[[ PROVIDED RECORDS, beginning ]]

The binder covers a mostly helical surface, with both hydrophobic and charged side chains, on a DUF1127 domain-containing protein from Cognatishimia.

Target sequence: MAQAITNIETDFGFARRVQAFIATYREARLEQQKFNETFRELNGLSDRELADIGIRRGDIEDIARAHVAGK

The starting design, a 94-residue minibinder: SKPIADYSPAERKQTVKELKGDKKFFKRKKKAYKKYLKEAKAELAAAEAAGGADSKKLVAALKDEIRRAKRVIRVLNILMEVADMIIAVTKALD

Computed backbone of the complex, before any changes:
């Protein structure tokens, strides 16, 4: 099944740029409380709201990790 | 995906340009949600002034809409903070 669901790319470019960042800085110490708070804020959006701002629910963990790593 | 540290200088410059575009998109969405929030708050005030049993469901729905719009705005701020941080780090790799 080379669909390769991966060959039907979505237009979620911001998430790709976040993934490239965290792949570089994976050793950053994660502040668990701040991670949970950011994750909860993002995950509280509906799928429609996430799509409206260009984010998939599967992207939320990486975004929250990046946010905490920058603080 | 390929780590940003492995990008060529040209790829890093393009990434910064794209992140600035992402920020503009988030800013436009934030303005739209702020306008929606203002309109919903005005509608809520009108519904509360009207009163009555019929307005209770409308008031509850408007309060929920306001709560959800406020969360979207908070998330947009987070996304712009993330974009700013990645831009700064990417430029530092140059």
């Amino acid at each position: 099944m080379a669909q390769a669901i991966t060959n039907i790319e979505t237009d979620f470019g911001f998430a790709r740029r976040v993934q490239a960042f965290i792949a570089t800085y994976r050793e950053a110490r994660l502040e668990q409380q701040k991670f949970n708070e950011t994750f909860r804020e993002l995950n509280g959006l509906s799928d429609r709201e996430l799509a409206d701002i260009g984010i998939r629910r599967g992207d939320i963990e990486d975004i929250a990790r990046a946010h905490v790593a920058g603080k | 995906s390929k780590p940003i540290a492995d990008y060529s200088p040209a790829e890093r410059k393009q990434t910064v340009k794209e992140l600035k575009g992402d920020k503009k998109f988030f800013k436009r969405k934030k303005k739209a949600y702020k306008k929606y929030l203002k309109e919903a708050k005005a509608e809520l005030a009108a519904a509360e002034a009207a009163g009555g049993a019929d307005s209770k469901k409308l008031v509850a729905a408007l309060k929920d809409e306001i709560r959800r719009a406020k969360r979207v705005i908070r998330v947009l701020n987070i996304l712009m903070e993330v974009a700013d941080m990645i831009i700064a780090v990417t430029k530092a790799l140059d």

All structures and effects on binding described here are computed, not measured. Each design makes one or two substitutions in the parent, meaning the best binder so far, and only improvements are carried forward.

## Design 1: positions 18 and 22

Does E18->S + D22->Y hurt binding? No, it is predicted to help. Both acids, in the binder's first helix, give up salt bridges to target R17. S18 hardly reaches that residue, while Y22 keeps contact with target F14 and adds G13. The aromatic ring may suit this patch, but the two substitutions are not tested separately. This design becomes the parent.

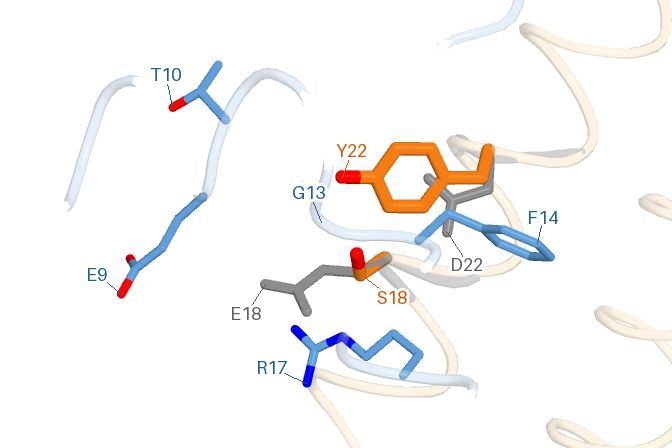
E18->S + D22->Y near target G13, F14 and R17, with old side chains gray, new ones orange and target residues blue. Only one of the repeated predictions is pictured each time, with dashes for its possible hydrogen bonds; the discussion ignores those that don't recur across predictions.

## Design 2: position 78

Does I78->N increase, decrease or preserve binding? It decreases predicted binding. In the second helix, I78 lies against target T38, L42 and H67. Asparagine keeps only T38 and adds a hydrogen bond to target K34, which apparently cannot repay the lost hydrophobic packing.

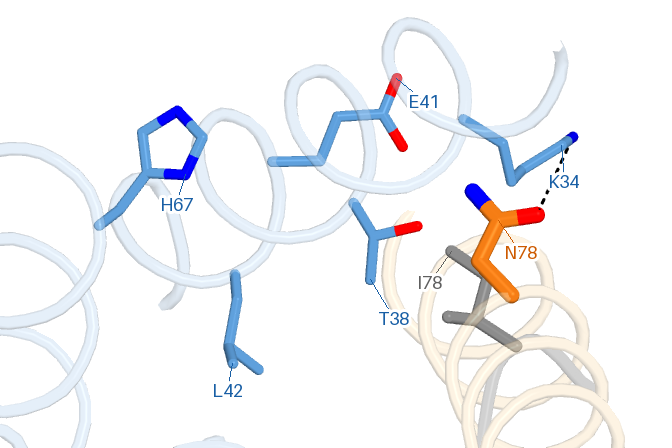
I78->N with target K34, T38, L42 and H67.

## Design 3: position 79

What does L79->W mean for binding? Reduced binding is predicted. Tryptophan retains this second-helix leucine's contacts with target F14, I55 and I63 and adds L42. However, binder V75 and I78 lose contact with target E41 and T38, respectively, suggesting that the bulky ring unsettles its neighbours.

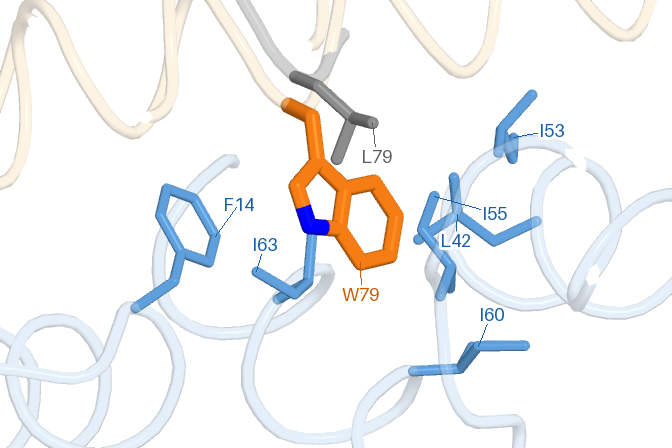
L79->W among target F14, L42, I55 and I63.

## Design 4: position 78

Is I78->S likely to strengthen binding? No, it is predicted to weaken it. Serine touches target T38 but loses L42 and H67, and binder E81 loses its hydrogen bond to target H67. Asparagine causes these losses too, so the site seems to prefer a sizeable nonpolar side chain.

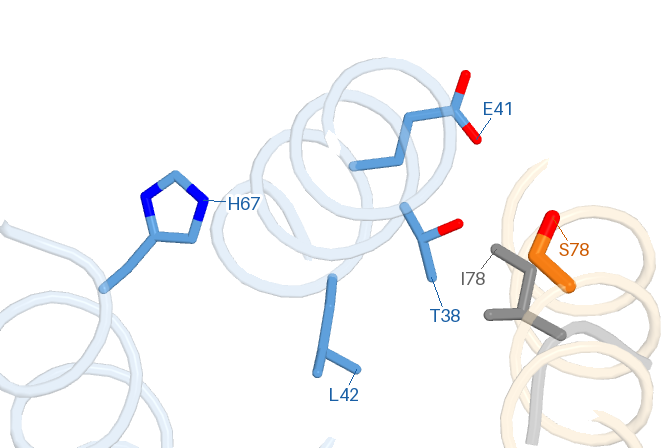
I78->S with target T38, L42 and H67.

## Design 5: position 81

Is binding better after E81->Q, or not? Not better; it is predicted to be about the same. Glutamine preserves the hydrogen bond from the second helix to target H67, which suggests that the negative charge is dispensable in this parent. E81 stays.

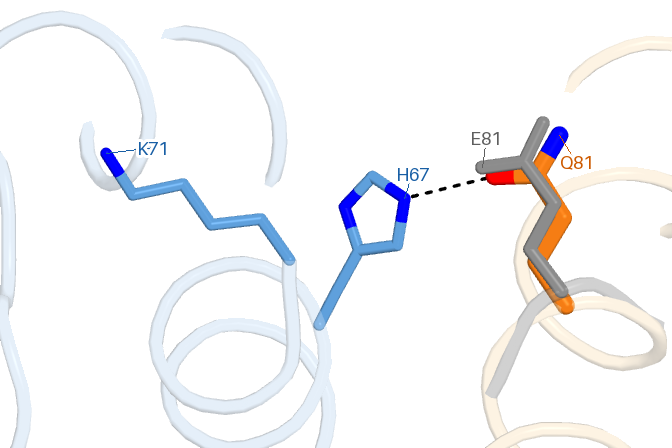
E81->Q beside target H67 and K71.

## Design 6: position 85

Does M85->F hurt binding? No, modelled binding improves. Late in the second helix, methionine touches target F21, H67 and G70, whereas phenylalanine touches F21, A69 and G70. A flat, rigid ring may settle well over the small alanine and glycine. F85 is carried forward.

[[ PROVIDED RECORDS, end ]]
[[ PROVIDED RECORDS, beginning ]]

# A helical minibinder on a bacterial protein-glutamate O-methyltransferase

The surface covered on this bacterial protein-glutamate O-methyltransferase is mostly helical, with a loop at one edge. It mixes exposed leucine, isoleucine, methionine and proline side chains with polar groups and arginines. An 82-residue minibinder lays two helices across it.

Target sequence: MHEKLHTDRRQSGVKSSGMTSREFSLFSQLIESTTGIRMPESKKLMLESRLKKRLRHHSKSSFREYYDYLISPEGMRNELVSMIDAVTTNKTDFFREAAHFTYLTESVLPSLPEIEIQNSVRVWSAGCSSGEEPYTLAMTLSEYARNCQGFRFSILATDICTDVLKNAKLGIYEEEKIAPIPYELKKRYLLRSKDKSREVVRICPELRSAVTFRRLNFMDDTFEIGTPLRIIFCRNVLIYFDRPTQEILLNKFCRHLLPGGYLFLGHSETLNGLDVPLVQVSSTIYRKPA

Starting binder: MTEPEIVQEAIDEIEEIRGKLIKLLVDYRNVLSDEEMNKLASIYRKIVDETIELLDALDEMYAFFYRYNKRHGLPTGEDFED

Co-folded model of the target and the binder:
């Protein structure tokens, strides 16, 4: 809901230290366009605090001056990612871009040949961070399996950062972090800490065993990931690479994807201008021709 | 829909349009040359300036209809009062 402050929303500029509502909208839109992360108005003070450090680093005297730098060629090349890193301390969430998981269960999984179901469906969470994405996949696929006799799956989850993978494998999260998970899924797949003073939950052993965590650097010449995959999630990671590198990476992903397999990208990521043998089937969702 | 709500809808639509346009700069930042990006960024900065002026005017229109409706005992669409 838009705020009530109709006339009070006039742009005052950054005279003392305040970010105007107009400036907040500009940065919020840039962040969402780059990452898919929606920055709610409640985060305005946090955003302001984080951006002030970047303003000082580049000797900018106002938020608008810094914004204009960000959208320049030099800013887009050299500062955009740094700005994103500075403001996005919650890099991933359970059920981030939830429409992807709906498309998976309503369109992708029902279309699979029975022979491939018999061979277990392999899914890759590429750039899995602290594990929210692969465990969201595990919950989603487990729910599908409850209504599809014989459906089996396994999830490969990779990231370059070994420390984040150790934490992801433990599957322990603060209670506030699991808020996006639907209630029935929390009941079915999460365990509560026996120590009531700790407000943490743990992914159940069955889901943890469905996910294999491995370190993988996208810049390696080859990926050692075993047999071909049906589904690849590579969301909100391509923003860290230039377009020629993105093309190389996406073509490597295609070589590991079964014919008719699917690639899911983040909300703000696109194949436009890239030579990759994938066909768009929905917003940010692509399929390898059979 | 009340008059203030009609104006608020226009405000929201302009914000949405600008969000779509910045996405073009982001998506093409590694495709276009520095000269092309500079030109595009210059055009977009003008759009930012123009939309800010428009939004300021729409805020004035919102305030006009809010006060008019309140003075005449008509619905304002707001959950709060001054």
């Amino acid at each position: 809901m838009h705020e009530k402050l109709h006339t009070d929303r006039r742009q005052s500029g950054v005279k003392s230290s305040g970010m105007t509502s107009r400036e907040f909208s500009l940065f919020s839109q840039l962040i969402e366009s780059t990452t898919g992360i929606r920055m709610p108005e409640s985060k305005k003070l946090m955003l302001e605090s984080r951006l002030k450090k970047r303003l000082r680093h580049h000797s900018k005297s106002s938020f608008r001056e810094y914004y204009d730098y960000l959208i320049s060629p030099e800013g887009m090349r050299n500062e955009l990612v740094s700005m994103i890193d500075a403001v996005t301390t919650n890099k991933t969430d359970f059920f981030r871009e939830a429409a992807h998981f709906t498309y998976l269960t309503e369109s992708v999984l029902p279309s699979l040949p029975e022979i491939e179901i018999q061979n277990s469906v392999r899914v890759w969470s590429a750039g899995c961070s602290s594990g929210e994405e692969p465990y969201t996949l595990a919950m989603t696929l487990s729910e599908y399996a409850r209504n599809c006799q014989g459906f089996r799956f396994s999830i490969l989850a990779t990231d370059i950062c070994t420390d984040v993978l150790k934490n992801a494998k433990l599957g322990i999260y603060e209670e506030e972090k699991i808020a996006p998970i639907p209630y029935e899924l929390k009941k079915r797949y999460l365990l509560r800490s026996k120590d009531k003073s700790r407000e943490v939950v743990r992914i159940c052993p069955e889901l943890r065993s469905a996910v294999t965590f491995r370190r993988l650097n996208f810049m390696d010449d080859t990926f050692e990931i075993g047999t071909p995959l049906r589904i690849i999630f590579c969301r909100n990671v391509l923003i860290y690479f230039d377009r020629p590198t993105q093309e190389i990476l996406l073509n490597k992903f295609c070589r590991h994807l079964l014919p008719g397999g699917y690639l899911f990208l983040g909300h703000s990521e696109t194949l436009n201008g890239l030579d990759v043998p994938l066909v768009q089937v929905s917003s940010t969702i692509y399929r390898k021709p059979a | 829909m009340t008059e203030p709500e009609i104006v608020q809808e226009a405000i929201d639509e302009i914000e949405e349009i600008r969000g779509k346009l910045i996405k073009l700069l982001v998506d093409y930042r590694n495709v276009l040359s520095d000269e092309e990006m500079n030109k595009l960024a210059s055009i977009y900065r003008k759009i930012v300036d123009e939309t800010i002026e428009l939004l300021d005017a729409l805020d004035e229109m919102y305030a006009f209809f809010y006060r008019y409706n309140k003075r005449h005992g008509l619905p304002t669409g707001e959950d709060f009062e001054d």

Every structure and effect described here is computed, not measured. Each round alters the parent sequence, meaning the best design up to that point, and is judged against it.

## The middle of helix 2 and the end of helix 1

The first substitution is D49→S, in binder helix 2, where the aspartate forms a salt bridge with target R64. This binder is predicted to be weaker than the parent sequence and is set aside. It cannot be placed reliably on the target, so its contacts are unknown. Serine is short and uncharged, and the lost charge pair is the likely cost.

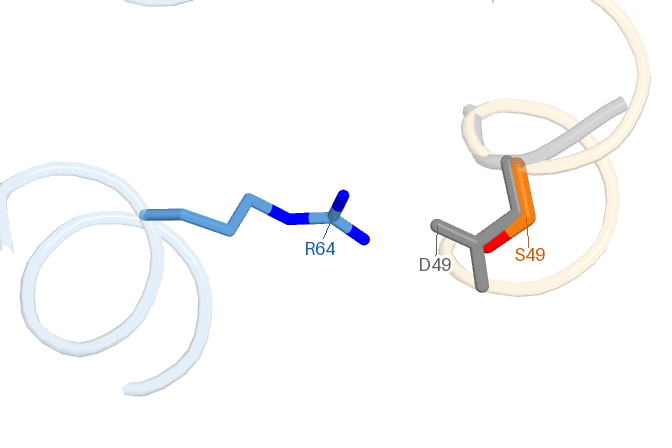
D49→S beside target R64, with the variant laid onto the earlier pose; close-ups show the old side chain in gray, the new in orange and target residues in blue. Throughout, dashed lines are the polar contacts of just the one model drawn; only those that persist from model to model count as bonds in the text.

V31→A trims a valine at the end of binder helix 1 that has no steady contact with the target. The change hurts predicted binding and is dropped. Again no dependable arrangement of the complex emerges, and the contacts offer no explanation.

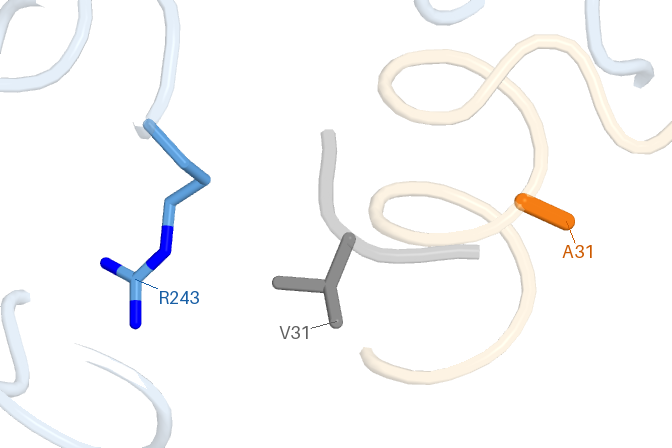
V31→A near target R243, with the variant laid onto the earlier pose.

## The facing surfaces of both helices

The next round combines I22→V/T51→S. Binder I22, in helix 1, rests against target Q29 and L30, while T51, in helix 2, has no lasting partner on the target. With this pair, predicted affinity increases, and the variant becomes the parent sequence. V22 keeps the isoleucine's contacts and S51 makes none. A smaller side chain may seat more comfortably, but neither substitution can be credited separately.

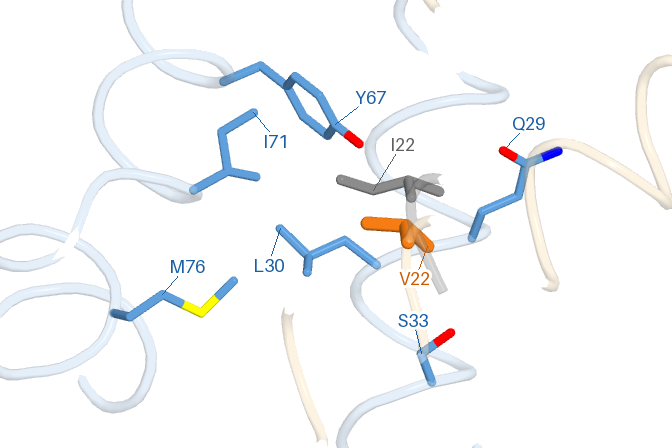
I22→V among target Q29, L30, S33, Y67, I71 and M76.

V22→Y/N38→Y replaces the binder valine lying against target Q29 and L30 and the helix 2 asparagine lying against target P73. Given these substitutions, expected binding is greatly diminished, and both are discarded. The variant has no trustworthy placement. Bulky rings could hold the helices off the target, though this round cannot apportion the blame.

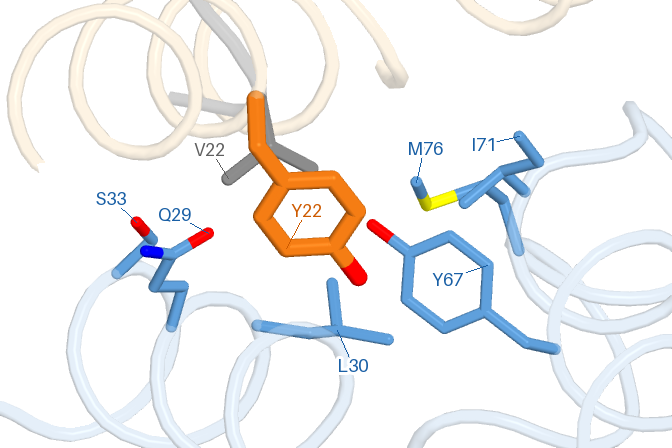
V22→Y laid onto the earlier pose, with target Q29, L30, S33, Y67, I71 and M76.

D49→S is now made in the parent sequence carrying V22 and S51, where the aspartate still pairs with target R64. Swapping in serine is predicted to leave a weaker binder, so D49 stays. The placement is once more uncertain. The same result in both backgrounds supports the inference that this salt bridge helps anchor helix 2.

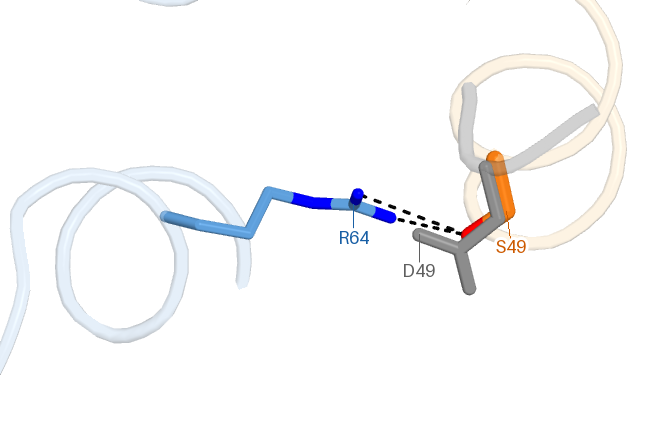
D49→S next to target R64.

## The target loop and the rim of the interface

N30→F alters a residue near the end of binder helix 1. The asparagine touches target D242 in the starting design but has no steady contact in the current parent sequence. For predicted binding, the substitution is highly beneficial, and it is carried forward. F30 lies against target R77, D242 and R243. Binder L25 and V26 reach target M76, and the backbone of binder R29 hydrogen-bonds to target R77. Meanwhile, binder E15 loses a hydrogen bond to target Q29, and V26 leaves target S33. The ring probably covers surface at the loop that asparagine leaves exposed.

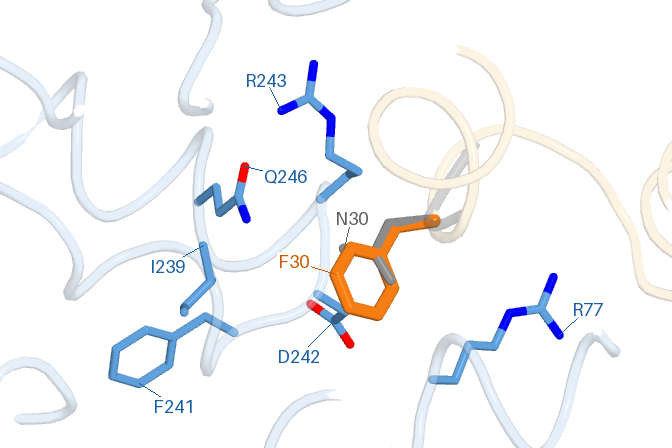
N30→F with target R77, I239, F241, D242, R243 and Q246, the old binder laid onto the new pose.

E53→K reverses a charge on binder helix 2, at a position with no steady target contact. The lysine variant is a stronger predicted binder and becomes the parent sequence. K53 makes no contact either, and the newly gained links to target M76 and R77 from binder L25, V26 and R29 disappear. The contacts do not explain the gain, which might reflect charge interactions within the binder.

[[ PROVIDED RECORDS, end ]]

**TASK INSTRUCTIONS:** Find every line above where the word "blue" occurs, and copy that line.

**OUTPUT OF THE EXERCISE:**
E18->S + D22->Y near target G13, F14 and R17, with old side chains gray, new ones orange and target residues blue. Only one of the repeated predictions is pictured each time, with dashes for its possible hydrogen bonds; the discussion ignores those that don't recur across predictions.
D49→S beside target R64, with the variant laid onto the earlier pose; close-ups show the old side chain in gray, the new in orange and target residues in blue. Throughout, dashed lines are the polar contacts of just the one model drawn; only those that persist from model to model count as bonds in the text.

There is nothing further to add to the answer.